Extracted records:
= = =
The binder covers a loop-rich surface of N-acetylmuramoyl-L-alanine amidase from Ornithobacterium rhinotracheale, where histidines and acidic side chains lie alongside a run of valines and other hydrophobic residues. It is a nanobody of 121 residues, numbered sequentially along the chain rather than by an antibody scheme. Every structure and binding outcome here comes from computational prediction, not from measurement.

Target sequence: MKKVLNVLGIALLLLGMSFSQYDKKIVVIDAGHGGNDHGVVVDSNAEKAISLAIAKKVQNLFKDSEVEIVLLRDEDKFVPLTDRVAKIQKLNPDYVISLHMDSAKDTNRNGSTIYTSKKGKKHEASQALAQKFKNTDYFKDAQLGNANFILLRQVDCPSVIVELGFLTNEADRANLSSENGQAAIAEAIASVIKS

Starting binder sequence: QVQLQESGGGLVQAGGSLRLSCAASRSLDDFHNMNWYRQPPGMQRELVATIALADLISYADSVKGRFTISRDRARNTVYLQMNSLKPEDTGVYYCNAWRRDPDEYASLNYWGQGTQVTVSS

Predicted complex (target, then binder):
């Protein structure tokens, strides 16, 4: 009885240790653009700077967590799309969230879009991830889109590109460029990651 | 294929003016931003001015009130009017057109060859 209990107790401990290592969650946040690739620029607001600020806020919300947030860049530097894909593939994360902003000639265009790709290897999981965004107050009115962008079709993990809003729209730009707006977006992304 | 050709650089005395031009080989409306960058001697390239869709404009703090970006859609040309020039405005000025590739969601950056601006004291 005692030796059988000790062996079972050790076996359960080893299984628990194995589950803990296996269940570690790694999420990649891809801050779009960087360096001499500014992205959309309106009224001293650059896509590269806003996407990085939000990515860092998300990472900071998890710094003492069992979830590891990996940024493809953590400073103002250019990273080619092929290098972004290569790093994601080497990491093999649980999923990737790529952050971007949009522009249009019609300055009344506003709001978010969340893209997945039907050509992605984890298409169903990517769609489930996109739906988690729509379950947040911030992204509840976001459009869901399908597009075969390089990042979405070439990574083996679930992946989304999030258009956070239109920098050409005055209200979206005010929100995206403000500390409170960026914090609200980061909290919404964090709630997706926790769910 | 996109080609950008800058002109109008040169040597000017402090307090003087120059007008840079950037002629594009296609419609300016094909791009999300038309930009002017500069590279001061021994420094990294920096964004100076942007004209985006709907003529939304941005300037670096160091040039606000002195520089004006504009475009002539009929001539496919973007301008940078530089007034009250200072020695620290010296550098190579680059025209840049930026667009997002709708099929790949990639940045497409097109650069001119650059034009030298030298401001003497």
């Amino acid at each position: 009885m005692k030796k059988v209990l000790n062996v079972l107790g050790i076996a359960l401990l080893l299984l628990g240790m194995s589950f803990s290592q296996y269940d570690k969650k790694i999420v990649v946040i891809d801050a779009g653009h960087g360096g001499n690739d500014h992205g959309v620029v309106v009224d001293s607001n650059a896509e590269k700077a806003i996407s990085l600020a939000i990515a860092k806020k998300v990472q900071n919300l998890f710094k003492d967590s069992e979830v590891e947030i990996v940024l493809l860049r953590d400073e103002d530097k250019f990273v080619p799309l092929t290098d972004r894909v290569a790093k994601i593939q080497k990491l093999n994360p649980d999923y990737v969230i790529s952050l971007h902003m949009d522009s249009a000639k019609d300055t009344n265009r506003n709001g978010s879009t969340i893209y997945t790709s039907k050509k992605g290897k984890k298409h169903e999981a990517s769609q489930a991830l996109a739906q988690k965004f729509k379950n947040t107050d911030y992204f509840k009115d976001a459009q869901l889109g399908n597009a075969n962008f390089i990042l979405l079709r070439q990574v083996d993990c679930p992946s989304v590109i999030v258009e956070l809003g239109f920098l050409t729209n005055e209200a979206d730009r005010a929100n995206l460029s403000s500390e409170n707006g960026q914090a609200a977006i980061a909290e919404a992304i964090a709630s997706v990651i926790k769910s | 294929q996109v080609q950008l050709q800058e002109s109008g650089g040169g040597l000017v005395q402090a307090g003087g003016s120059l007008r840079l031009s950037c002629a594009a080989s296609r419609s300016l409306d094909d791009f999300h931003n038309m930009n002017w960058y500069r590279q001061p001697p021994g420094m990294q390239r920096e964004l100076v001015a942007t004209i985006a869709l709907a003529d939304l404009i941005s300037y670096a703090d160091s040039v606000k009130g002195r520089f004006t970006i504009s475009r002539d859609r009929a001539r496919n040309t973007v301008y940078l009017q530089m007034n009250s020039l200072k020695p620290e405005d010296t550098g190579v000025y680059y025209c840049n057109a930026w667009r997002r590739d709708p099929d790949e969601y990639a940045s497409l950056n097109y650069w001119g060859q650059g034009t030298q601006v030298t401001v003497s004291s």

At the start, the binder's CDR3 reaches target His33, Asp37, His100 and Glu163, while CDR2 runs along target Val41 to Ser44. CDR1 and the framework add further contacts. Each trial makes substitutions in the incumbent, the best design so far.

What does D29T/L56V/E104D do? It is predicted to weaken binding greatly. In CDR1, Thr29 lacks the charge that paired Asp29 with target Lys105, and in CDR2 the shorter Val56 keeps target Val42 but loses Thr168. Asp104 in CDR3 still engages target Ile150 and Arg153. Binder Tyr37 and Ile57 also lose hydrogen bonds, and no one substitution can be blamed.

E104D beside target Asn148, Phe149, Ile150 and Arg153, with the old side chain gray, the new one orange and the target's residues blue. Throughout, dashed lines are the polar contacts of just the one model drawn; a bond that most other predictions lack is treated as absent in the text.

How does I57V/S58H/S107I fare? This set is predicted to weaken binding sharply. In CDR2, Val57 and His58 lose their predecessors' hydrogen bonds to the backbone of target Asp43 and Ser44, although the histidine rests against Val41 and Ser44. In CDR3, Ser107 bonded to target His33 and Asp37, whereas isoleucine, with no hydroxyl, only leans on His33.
= = =
▶ [Exercise objective]
Reproduce exactly the lines that run from the start of the records to the line with "Predicted complex (target, then", both included.

▶ [Written solution]
The binder covers a loop-rich surface of N-acetylmuramoyl-L-alanine amidase from Ornithobacterium rhinotracheale, where histidines and acidic side chains lie alongside a run of valines and other hydrophobic residues. It is a nanobody of 121 residues, numbered sequentially along the chain rather than by an antibody scheme. Every structure and binding outcome here comes from computational prediction, not from measurement.

Target sequence: MKKVLNVLGIALLLLGMSFSQYDKKIVVIDAGHGGNDHGVVVDSNAEKAISLAIAKKVQNLFKDSEVEIVLLRDEDKFVPLTDRVAKIQKLNPDYVISLHMDSAKDTNRNGSTIYTSKKGKKHEASQALAQKFKNTDYFKDAQLGNANFILLRQVDCPSVIVELGFLTNEADRANLSSENGQAAIAEAIASVIKS

Starting binder sequence: QVQLQESGGGLVQAGGSLRLSCAASRSLDDFHNMNWYRQPPGMQRELVATIALADLISYADSVKGRFTISRDRARNTVYLQMNSLKPEDTGVYYCNAWRRDPDEYASLNYWGQGTQVTVSS

Predicted complex (target, then binder):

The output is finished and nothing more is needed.